*TASK TO CARRY OUT*
Pictures are to be left out. Return exactly the lines below from the one with "Besides that tyrosine, Tyr65, the" up to and including the one with "T104R and G106R".

----

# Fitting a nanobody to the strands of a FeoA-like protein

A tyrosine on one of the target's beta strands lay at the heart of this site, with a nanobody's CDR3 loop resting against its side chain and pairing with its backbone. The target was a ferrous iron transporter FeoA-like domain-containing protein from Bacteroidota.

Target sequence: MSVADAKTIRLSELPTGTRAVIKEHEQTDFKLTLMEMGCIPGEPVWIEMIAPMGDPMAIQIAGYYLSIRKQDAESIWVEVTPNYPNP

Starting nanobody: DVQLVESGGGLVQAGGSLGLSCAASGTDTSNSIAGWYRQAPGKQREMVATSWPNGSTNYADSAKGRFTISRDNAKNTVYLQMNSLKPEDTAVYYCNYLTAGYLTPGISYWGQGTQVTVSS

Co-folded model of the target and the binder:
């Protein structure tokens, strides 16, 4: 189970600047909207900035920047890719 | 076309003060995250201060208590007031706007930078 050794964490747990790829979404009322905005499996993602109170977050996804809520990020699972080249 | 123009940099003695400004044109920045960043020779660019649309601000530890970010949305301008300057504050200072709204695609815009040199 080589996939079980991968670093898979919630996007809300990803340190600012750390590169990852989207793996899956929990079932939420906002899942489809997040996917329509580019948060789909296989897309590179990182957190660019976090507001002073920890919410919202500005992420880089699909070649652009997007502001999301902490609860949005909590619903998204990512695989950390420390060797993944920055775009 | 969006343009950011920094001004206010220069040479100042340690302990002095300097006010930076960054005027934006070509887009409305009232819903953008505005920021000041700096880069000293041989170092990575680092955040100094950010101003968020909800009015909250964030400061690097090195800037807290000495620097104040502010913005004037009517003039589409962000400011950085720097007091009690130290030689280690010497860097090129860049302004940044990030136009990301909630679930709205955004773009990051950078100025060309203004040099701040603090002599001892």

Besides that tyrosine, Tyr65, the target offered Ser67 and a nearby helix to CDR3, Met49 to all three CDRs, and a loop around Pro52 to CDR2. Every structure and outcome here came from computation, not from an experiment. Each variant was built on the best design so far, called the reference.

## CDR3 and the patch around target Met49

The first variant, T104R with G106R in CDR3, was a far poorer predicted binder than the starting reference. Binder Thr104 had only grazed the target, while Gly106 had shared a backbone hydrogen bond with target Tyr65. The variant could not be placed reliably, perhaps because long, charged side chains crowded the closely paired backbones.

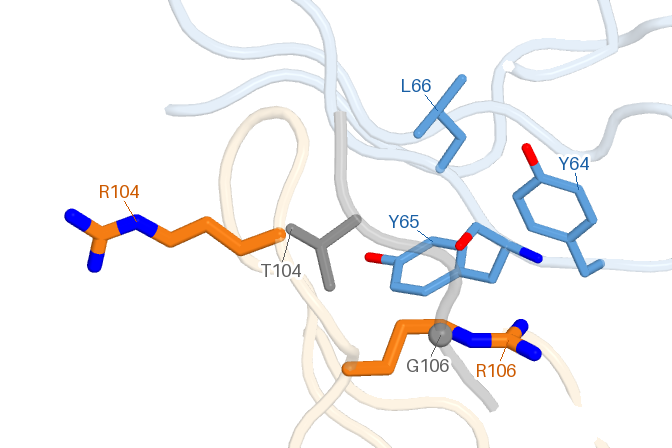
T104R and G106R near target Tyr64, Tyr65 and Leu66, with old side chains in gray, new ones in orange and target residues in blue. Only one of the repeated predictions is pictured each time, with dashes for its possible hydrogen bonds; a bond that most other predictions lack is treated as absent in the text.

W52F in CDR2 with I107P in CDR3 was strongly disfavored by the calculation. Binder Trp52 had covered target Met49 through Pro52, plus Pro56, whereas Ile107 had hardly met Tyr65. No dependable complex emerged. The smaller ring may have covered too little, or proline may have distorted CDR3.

----

*SOLVED PROBLEM*
Besides that tyrosine, Tyr65, the target offered Ser67 and a nearby helix to CDR3, Met49 to all three CDRs, and a loop around Pro52 to CDR2. Every structure and outcome here came from computation, not from an experiment. Each variant was built on the best design so far, called the reference.

## CDR3 and the patch around target Met49

The first variant, T104R with G106R in CDR3, was a far poorer predicted binder than the starting reference. Binder Thr104 had only grazed the target, while Gly106 had shared a backbone hydrogen bond with target Tyr65. The variant could not be placed reliably, perhaps because long, charged side chains crowded the closely paired backbones.

T104R and G106R near target Tyr64, Tyr65 and Leu66, with old side chains in gray, new ones in orange and target residues in blue. Only one of the repeated predictions is pictured each time, with dashes for its possible hydrogen bonds; a bond that most other predictions lack is treated as absent in the text.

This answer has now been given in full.